翌日。
清晨,唐甜甜睡眼朦胧,还没有从睡梦中醒过来,就被外面吵吵嚷嚷的声音吵醒。
出门一看,众人脸上都露出难掩的喜色,出来将近三个月的时间,将士们怕都生气了思乡的情绪。
一听说要返程,一个个开心得不得了,将各种物件放进包装好放在马车上。
她瞧着有几个人还拿了些这边的特产,看样子是想带回去给家里人尝尝。
“甜甜,你醒啦。”
聂远衡没什么架子,一直在忙来忙去帮着搬东西,知道瞧见唐甜甜出门才过来。
“是不是外面声音太吵?我让他们小点声,要不要再睡会儿?”
唐甜甜笑着摇了摇头,说道:“我也来帮你们吧。”
这些日子她的情绪一直都处于低落状态,见什么都打不起来精神,好不容易主动做一件事,聂远衡自然没有拒绝。
直至中午,才将所有东西装完。
在此期间,他们不知道有一个士兵偷偷到巷子里面好几次,而那里正是陈耀世在等待。
“说了多少次别冒冒失失,万一被人发现怎么办?”
陈耀世忍不住呵斥,即便要走聂远衡对他看得也是极紧,万一被发现可就逃不掉。
“大人放心,属下小心着呢,他们都顾着回京,没注意这边。
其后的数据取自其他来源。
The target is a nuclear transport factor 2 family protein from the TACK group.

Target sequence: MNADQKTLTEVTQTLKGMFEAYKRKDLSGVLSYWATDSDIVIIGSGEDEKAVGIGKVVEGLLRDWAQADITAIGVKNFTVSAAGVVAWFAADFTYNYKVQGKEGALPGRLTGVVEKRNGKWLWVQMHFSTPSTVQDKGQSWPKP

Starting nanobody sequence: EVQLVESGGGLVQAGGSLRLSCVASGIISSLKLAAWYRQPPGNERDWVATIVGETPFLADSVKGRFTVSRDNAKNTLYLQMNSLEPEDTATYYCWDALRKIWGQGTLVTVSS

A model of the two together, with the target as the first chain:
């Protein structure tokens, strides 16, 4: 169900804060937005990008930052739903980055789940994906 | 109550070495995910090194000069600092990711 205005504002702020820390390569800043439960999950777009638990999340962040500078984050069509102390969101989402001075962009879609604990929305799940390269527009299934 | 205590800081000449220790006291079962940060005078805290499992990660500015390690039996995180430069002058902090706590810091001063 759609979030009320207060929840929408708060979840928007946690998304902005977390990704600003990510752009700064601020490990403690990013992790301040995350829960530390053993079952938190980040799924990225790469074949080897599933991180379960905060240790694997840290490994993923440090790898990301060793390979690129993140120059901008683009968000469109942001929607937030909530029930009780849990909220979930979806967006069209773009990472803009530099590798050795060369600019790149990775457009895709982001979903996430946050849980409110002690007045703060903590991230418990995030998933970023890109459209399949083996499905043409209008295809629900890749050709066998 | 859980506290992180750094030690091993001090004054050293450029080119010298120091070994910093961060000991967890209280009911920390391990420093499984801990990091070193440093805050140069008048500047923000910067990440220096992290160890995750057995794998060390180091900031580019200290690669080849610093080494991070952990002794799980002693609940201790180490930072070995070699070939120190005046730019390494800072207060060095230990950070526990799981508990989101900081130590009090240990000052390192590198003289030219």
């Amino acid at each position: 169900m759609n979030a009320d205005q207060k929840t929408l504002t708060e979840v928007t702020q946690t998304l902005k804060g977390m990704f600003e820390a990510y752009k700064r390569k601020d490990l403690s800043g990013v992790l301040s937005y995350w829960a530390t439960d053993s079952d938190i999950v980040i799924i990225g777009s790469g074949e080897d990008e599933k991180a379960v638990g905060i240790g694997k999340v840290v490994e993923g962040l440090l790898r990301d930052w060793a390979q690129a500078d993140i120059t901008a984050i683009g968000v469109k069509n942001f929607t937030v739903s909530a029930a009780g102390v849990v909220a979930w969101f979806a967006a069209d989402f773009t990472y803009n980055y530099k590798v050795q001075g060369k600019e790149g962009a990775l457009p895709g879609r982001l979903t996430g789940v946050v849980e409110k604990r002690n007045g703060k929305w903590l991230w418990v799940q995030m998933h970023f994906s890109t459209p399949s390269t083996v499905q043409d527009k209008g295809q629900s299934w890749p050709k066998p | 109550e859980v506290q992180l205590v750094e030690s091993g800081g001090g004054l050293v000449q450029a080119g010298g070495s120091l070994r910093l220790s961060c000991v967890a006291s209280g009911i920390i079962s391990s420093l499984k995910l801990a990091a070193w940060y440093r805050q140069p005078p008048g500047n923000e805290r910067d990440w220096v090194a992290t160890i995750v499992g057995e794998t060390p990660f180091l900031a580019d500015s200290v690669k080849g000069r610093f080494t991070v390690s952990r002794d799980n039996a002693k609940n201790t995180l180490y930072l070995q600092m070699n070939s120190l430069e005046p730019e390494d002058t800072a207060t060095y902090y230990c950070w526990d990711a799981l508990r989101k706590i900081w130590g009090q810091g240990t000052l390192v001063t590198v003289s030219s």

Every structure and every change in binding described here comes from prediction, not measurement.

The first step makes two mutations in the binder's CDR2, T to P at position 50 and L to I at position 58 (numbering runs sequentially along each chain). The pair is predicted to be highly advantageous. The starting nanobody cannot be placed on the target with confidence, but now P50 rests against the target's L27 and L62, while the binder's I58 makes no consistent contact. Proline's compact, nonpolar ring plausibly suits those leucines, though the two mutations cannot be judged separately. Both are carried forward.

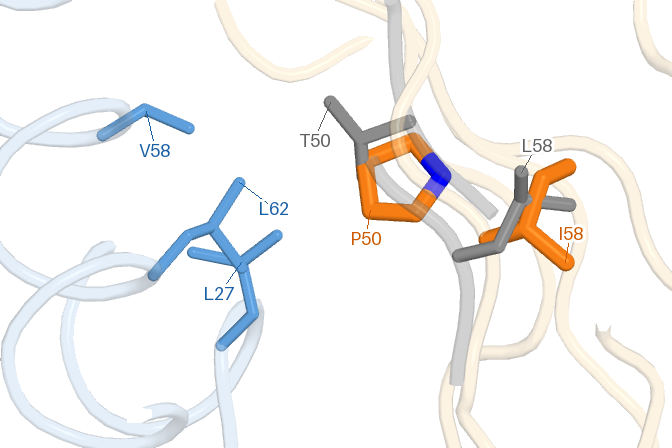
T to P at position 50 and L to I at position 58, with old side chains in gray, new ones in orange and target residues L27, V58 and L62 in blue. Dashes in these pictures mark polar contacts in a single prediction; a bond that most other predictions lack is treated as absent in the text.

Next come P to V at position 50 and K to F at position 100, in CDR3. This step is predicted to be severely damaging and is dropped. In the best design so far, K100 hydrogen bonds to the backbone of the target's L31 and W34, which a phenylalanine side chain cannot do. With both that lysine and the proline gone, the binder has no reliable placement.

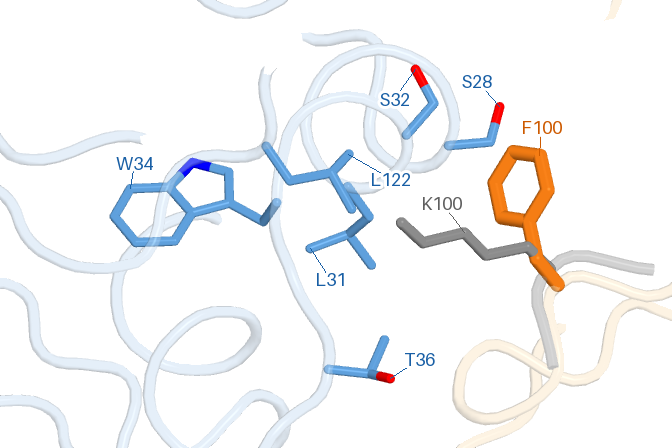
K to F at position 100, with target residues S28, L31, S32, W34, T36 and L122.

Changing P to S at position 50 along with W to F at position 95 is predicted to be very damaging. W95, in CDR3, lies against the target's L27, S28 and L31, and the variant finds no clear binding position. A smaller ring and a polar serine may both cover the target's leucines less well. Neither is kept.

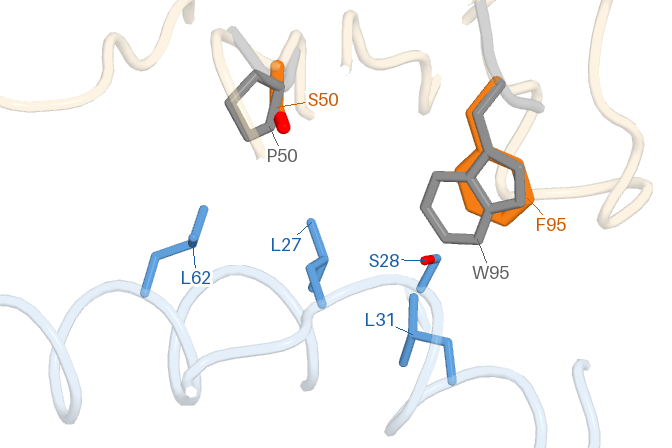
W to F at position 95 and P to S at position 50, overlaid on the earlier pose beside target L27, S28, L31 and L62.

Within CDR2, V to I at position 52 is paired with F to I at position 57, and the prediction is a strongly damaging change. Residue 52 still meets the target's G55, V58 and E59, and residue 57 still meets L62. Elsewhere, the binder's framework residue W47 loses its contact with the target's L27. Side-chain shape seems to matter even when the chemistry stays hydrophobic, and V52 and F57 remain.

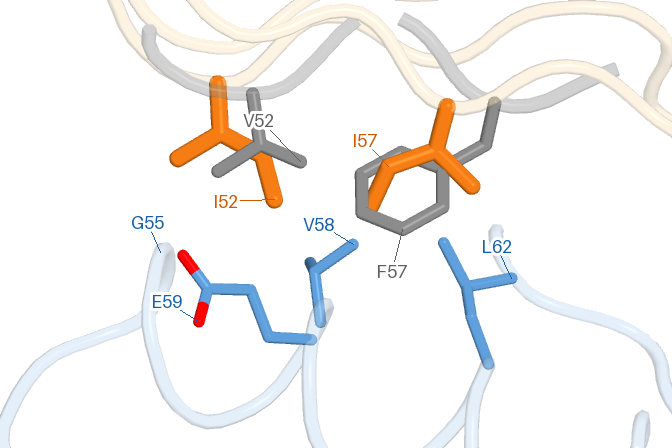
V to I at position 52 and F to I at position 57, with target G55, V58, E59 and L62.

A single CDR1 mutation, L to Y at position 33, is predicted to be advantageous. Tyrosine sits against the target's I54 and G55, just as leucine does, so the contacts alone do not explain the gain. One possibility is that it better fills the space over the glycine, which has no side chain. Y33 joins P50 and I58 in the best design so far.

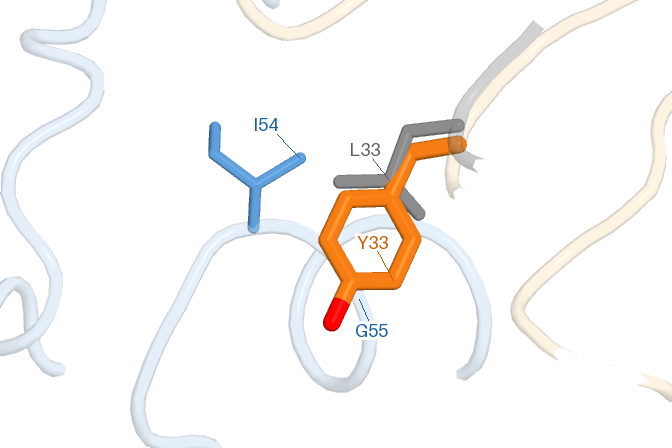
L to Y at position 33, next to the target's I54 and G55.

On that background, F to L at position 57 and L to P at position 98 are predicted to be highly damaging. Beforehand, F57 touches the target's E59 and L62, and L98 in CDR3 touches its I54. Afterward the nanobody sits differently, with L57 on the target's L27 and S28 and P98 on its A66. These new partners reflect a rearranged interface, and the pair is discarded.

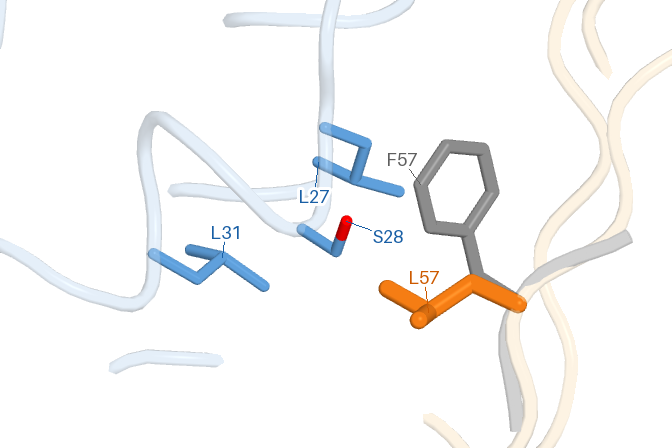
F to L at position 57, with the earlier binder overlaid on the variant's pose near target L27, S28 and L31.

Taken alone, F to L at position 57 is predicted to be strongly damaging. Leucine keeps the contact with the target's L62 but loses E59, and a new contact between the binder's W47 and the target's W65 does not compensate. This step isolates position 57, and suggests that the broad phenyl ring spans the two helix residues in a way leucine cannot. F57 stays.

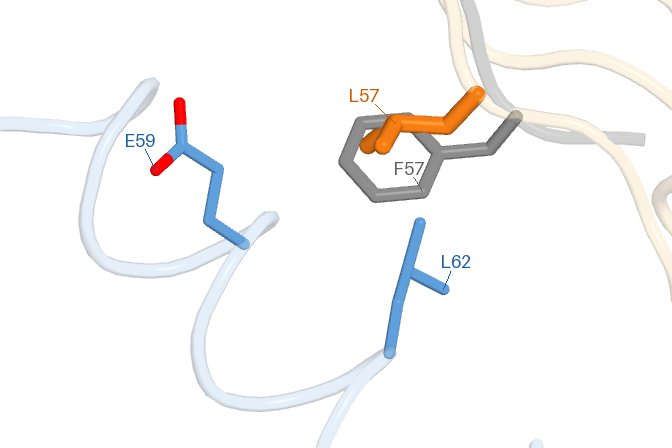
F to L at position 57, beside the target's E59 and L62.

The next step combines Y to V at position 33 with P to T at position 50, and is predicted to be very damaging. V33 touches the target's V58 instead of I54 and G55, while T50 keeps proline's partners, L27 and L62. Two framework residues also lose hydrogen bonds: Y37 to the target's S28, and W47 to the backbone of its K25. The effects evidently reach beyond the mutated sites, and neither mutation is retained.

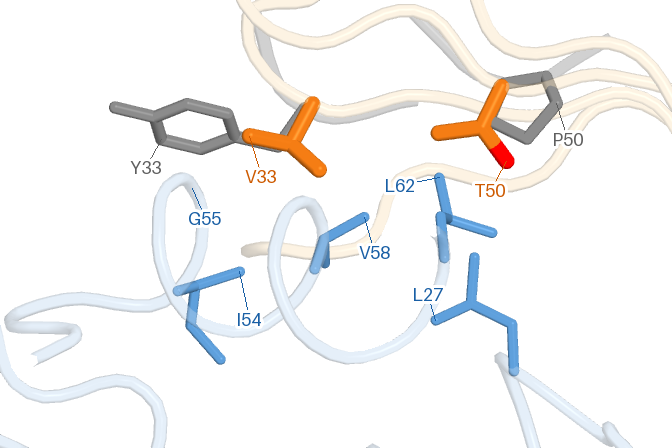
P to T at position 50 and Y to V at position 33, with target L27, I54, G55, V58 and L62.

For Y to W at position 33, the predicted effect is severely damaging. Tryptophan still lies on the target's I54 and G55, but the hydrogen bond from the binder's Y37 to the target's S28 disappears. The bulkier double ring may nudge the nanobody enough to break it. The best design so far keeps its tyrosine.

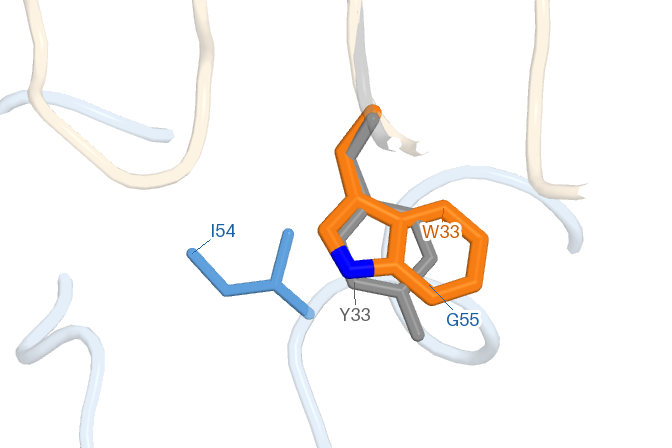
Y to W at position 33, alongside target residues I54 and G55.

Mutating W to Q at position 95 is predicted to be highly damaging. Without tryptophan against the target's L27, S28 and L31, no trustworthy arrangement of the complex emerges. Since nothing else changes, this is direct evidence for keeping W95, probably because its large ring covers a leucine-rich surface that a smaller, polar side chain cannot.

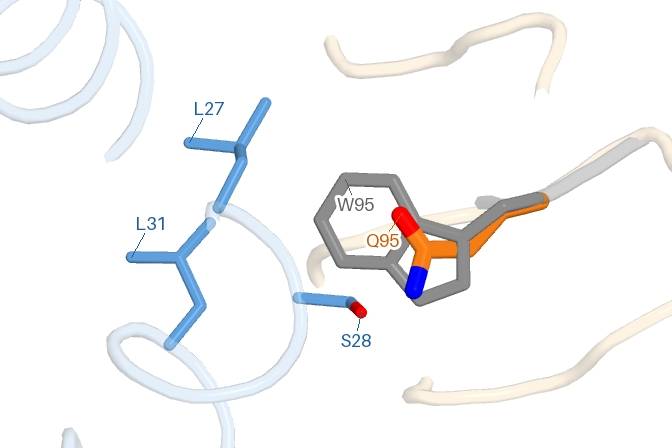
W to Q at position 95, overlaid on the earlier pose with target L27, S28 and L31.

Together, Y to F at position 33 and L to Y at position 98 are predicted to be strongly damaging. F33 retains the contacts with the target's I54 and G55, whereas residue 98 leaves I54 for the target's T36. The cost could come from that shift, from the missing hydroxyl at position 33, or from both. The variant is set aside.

”
“可确定是真的回京,没有暗中留下人手?”
见他这样说,陈耀世稍微放下心来,接着问出自己最关心的问题。
“您放心吧,昨晚已经点过兵了,大部分昨晚已经连夜出发,此刻怕是走出好几里地。”
“行,行,你务必要看好,有什么情况随时汇报,注意有没有不对劲的地方。”
陈耀世看起来有些心不在焉,似乎在想其他事情,回过神后不停吩咐那名士兵。
成败在此一举。
众人就这样离开城池,尽量用最快的速度赶往京城,营造出一种很是焦急的假象。
这让陈耀世心底安稳了不少,看来这皇帝对他也不是很信任,最难拿捏的便是人心。
行至一处山谷之下,这是最适合设下埋伏的地点,陈耀世安排了人手在这。
待聂远衡一露头,众人就从山下冲了下来,瞬间兵刃交割,又是一处战场。
“甜甜,你且在这待着,我去去就回。”
即便已经料想到这个场景,但她还是有些恐惧,上次掉海的后遗症太大,导致一见到陈耀世的样貌身子就不自觉往后缩。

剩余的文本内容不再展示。